Data entries:
|---|
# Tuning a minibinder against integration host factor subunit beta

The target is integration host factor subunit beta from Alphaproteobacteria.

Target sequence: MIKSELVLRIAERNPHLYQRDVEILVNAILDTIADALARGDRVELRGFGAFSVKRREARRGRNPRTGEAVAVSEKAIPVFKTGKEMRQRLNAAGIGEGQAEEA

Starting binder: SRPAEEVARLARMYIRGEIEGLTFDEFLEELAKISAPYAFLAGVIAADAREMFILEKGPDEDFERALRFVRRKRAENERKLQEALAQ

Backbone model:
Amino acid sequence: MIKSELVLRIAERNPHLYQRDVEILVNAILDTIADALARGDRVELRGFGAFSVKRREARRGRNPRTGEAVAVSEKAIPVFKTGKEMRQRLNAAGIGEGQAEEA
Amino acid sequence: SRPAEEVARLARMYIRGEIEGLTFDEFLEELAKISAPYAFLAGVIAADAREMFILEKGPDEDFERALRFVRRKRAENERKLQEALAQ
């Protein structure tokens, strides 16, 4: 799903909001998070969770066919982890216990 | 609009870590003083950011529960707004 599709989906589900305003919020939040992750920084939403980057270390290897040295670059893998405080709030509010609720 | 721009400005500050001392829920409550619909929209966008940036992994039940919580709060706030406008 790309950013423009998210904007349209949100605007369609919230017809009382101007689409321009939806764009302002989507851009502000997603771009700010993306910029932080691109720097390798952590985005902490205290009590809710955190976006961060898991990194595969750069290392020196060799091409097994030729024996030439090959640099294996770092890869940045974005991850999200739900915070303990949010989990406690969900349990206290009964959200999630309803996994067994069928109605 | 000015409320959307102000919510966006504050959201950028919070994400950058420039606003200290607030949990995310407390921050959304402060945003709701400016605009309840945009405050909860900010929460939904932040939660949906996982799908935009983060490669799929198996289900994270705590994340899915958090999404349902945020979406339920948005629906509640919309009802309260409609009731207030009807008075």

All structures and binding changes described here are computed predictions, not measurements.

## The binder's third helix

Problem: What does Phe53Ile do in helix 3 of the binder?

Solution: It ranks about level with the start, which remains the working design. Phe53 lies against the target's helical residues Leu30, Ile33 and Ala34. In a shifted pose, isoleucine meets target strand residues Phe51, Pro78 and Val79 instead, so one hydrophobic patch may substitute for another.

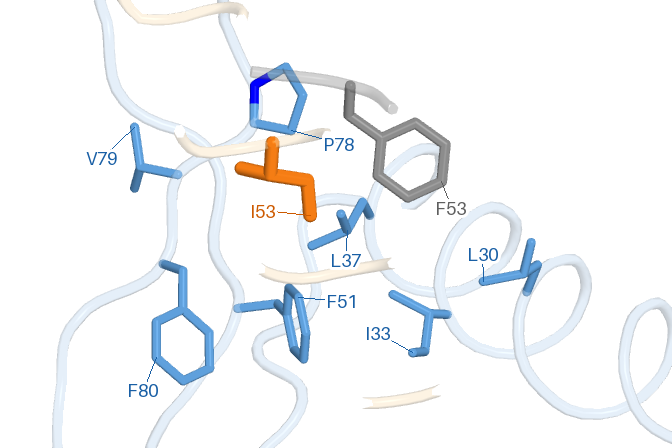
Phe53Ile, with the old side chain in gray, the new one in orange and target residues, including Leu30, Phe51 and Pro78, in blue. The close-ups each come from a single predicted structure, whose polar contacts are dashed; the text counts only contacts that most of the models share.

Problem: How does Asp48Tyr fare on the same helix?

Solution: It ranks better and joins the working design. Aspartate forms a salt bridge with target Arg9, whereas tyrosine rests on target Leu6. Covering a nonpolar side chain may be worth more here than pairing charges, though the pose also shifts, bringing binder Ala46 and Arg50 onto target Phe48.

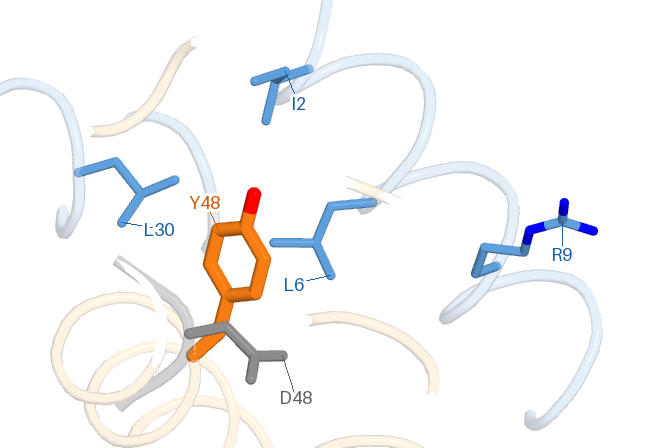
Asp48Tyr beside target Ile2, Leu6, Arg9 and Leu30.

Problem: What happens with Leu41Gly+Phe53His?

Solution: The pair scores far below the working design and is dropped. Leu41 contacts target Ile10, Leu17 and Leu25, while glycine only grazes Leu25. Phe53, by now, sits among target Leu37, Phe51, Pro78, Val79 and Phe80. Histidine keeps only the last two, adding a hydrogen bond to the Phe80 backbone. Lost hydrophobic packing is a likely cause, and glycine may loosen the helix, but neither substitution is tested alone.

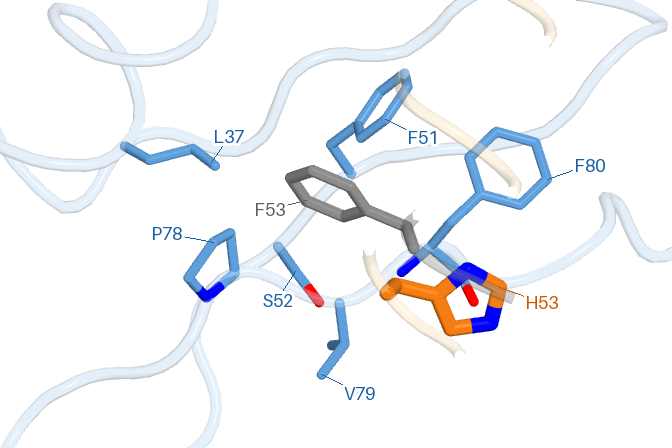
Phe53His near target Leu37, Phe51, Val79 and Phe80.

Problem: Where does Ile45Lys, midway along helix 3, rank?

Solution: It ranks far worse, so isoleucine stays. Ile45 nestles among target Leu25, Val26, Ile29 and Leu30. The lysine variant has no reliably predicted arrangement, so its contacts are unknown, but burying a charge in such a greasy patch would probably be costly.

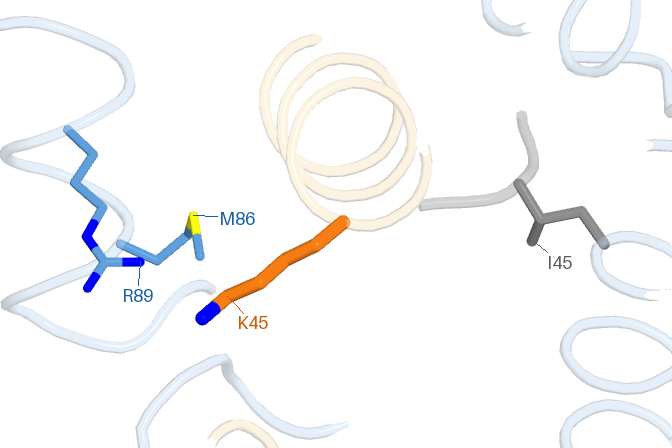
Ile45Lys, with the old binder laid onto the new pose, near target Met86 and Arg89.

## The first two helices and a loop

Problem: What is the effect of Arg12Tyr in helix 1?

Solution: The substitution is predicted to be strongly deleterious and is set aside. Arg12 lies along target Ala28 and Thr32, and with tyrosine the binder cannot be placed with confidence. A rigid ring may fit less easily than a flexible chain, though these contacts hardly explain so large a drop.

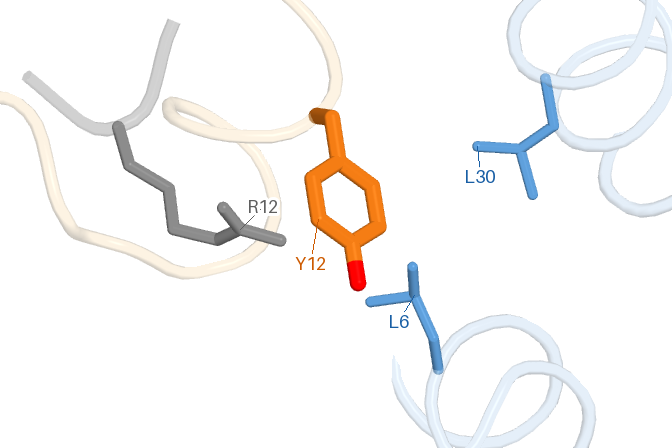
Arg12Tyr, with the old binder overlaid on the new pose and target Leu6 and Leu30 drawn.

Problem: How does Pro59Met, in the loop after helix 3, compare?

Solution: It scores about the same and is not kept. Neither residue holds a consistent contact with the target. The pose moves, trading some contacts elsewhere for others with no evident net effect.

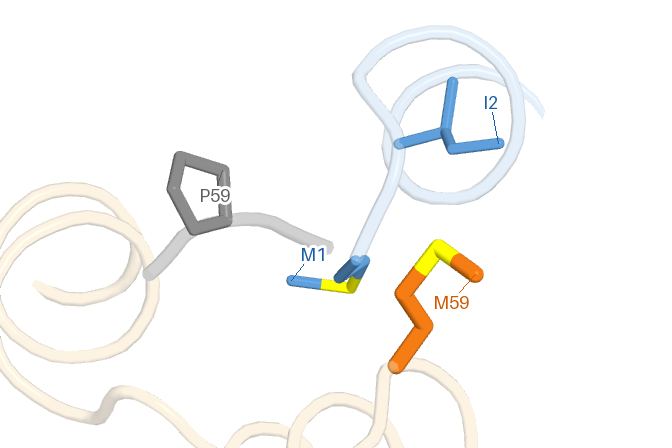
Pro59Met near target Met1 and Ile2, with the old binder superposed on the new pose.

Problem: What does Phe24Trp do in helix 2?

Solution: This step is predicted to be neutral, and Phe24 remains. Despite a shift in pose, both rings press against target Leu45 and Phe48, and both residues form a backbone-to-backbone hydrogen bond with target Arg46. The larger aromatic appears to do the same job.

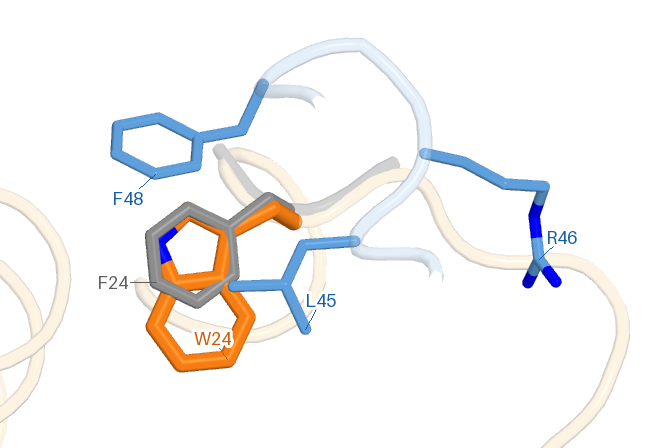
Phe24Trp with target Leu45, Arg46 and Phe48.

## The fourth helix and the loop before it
|---|
_EXERCISE INSTRUCTIONS_
Scan the records above for lines with the word "same". Then report how many there are, as a bare number.

_REPLY TO THE TASK_
3